莫麗華
判斷合規計劃有效性并不存在剛性公式,企業的規模、行業、地域分布、監管環境以及公司運營的內外部因素,都可能對合規計劃產生影響。[1]因此美國司法部(以下簡稱DOJ)發布了《公司合規計劃評估》(Evaluation of Corporate Compliance Programs,以下簡稱《評估》),指引聯邦檢察官審查企業合規計劃的有效性。企業合規在DOJ和摩根大通公司簽訂的暫緩起訴協議里占據了不小的篇幅,反映出《評估》發展動態。[2]
一、摩根大通認罰近10億美元始末
2008年至2016年,摩根大通通過交易商下達成千上萬筆買賣黃金、白銀、鉑金、鈀、美國國債和美國國債期貨合約,卻在執行前取消訂單。摩根大通通過“幌騙”(spoofer)行為,即利用欺詐性訂單,交易員故意發送虛假供求信號,引誘其他市場參與者進行交易,違反了電匯欺詐的有關規定。涉案人員包括摩根大通位于紐約、倫敦和新加坡的眾多交易員和銷售人員。[3]美國時間2020年9月29日,摩根大通與DOJ欺詐司和康涅狄格州地方檢察官辦公室簽訂了暫緩起訴協議。摩根大通承認操縱與貴金屬及美國國債有關的期貨操作交易,并認罰約9.2億美元,包括約4.36億美元的民事罰款、1.72余億美元的刑事罰金和3.11余億美元的市場參與者賠償金。作為暫緩起訴協議的一部分,摩根大通及其子公司承諾,在必要和適當的環節加強公司合規,并向政府報告其改進后的補救措施和實施情況。

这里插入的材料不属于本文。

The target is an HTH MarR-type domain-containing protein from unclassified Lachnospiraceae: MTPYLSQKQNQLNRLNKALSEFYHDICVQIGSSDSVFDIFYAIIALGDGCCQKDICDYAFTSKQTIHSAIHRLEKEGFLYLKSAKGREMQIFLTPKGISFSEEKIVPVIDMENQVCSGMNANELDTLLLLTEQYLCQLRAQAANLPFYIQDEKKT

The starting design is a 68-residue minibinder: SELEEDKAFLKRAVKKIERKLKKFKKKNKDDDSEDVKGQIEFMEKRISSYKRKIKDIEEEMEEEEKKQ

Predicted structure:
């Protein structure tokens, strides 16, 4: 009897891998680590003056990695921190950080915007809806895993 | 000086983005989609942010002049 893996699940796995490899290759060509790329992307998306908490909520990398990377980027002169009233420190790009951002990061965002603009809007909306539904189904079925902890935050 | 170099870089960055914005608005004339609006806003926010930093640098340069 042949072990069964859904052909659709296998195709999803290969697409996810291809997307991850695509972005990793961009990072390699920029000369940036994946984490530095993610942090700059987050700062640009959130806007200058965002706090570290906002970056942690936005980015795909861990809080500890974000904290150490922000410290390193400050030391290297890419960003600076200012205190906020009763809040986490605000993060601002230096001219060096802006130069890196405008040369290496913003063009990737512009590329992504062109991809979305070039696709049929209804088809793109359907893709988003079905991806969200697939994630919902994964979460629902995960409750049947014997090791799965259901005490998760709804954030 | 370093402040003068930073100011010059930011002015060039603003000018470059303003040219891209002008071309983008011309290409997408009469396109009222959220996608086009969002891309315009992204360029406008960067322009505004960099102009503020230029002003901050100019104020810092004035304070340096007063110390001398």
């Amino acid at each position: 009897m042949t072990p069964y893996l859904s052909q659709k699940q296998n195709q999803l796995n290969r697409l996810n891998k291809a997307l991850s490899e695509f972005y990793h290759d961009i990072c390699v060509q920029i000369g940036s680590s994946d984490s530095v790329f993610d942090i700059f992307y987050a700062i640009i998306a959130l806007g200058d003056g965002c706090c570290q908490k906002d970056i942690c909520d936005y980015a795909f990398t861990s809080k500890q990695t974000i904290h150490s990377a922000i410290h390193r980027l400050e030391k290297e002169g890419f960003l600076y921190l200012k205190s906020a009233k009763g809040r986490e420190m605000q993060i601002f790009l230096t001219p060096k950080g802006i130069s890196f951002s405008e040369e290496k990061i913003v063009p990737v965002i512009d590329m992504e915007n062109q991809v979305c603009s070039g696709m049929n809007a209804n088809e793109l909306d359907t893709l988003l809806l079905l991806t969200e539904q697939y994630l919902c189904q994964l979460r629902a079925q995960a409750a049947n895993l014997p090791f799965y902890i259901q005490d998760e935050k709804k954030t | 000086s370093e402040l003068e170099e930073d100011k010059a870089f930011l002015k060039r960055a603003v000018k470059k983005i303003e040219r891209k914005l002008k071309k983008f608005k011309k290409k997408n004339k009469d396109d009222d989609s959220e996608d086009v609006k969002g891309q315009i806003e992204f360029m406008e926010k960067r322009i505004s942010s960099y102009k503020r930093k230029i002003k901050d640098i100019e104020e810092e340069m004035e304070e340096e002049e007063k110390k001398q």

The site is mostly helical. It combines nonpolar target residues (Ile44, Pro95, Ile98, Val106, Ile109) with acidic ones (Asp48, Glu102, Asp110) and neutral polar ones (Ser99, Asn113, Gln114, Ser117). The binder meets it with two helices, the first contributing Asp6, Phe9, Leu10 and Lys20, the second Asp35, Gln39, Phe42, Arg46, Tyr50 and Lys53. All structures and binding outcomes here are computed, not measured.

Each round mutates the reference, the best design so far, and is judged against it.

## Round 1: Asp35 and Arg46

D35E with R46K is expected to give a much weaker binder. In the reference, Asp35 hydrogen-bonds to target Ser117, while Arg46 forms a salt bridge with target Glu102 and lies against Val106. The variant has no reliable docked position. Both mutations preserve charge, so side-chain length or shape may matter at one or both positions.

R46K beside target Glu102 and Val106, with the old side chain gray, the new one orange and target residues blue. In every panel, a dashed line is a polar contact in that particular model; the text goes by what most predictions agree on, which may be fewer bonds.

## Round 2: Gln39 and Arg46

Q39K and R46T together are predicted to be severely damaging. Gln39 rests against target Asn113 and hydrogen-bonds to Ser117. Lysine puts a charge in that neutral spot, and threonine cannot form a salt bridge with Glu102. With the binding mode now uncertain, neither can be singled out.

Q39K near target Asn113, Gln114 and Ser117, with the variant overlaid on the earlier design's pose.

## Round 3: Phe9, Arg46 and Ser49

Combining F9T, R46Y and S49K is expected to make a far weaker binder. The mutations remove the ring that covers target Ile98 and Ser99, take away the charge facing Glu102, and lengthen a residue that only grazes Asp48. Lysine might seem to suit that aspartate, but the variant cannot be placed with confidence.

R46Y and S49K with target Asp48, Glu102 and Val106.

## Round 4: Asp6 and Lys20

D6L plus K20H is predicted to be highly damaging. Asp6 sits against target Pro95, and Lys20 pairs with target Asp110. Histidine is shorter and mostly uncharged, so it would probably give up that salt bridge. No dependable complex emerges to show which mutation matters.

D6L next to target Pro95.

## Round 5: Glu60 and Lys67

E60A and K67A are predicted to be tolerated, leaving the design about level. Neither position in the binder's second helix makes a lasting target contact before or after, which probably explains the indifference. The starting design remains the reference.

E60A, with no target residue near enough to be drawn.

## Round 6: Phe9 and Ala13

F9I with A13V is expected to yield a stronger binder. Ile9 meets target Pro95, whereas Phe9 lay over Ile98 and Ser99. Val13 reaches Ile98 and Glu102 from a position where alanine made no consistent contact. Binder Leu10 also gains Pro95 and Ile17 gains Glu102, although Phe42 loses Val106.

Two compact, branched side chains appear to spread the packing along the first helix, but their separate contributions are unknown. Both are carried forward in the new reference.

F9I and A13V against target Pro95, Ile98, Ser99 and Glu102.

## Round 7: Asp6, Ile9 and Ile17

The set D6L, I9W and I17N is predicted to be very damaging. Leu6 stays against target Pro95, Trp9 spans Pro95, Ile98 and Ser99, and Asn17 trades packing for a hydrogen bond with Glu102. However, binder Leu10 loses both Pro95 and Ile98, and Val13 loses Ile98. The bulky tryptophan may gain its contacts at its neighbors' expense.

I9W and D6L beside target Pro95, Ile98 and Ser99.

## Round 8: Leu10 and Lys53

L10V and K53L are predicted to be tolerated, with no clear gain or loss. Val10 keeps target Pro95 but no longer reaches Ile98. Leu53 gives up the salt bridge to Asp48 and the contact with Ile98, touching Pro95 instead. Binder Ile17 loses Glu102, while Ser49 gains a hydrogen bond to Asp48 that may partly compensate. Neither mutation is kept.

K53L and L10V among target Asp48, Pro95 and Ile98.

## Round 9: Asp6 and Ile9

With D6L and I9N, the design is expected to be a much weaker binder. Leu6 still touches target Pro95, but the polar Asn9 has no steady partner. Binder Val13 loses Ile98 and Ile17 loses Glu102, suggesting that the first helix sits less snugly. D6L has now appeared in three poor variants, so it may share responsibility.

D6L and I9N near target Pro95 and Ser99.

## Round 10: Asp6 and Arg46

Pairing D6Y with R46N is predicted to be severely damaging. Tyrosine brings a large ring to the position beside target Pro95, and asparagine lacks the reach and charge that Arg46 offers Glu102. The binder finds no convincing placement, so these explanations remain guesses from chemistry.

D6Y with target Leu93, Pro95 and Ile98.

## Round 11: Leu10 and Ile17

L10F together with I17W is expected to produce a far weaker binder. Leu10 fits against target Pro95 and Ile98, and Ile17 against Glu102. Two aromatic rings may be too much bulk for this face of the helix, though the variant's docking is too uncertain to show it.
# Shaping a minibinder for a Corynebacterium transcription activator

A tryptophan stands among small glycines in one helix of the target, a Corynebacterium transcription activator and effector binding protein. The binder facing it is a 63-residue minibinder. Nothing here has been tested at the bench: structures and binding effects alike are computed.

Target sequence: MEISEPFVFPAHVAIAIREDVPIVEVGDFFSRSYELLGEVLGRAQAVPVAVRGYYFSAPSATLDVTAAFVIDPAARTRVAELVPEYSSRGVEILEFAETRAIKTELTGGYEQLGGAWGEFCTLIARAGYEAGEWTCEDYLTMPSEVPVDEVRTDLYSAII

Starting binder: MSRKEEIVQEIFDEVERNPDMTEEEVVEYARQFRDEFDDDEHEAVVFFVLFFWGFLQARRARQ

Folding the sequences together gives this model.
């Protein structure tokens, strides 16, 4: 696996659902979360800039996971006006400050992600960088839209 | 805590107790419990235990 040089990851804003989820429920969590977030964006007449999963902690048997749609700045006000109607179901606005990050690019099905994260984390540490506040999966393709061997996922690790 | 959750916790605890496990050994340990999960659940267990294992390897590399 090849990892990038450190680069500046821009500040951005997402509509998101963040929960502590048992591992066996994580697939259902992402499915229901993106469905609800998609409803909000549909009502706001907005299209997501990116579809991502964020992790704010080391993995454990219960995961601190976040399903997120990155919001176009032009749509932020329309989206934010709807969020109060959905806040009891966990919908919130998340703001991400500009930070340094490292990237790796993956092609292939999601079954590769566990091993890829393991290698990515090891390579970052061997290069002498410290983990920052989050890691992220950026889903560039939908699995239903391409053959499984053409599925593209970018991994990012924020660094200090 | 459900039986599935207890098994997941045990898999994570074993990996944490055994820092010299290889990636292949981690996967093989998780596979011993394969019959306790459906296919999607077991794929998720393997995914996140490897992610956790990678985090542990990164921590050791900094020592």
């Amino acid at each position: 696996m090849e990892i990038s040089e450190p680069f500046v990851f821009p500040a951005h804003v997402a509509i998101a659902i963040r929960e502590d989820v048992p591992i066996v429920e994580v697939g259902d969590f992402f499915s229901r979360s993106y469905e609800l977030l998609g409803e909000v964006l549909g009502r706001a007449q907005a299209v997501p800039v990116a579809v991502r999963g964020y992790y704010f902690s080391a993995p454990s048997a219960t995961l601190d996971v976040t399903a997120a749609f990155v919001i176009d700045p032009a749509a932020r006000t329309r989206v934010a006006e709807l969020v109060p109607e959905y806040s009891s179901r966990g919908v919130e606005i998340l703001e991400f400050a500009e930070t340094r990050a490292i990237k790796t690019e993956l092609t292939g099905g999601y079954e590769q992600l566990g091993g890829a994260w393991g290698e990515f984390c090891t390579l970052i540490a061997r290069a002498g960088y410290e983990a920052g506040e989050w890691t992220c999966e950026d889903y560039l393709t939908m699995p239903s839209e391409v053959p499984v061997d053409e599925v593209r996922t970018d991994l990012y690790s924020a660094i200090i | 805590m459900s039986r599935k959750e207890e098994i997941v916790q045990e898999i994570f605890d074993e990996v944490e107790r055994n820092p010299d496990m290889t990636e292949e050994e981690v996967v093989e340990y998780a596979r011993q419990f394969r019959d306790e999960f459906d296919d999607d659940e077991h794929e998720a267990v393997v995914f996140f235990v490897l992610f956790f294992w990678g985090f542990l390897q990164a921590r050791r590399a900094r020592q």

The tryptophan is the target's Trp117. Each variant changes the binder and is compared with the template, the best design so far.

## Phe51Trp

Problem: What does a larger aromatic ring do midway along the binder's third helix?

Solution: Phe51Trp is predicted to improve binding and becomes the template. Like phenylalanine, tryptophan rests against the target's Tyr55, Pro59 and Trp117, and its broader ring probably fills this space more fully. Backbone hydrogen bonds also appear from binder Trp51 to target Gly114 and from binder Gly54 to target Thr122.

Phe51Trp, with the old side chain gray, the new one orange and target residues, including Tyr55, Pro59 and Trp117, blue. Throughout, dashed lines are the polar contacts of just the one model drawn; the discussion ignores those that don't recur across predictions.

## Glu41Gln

摩根大通簽署的暫緩起訴協議附件C為涉案公司的合規計劃。該合規計劃由“對合規的遵守”“政策與程序”“定期風險審查”“適當的監管和獨立性”“培訓和指引”“內部報告和調查”“執法與紀律”“并購”“監控、測試和整治措施”等部分組成,具體措施包括暫停或終止參與犯罪的個人任職,雇傭數百名合規官,改進企業反欺詐和反操縱的培訓以及政策,修改貿易和電子通訊監控程序,完善工具和流程以強化對交易者的監督,對員工的晉升和薪酬決策過程中要考慮他們對合規的遵守情況等等。[4]該些企業合規措施旨在滿足DOJ于2020年新修訂的《評估》要求,回應檢察官對合規有效性的判斷。
二、《評估》的發展沿革
(一)《評估》的出臺背景
“安然公司案”曝光于2001年10月,因安然公司高管團隊利用會計規范上的漏洞和低劣的會計報告等掩蓋公司合同與項目失敗帶來的數十億美元債務,造成公司破產,訴訟也只幫助安然的職工和持股者挽回了很小一部分損失。[5]該案促成了DOJ刑事執法理念變化:企業刑事執法目標是變革腐敗的企業文化,而不是起訴或懲罰企業,聯邦檢察官應把自己塑造成美國企業政策和監督方面的“新監管者”(New Regulators)。[6]2008年8月,時任聯邦副總檢察長Mark Filip簽署修訂《美國商事組織起訴原則》備忘錄,明確建立合規計劃旨在實現在企業管理過程中防止和發現不當行為,保證企業行為符合刑事、民事法律以及相關政策規定。DOJ曾聘請合規顧問,利用“專家之眼”協助檢察官開展合規計劃的評估和監督工作。[7]2017年2月,DOJ出臺《評估》,為檢察官決定是否對企業提起公訴提供重要參考。《評估》最初頒布時涵蓋了11個主題[8]、119個小問題,提示檢察官在開展合規調查和審查時應關注的要素,乃當時《美國反海外腐敗法》《聯邦量刑指引》等文件中關于企業合規的集大成者。[9]相較于此前的工作指南,《評估》中“分析和糾正潛在的不當行為”主題具有前瞻性。文件中諸如“企業使用什么方法識別、分析和解決其面臨的風險”“企業收集并使用何種信息或指標幫助檢測風險”等小問題,都是在企業風險不斷變化的背景下提出的,提醒企業做好風險評估的記錄與報告。《評估》中示例的主題和小問題可以作為所有企業維護或調整其合規計劃的有用參考,而不僅是針對那些因緊急調查程序而被動調整合規政策和程序的公司。
(二)《評估》第一次修訂
2019年4月,DOJ發布了《評估》第一次修訂版,此次修訂把原先的11個主題變更為12個主題,并把12個主題分別歸類于三大核心問題之下(詳見下表)。[10]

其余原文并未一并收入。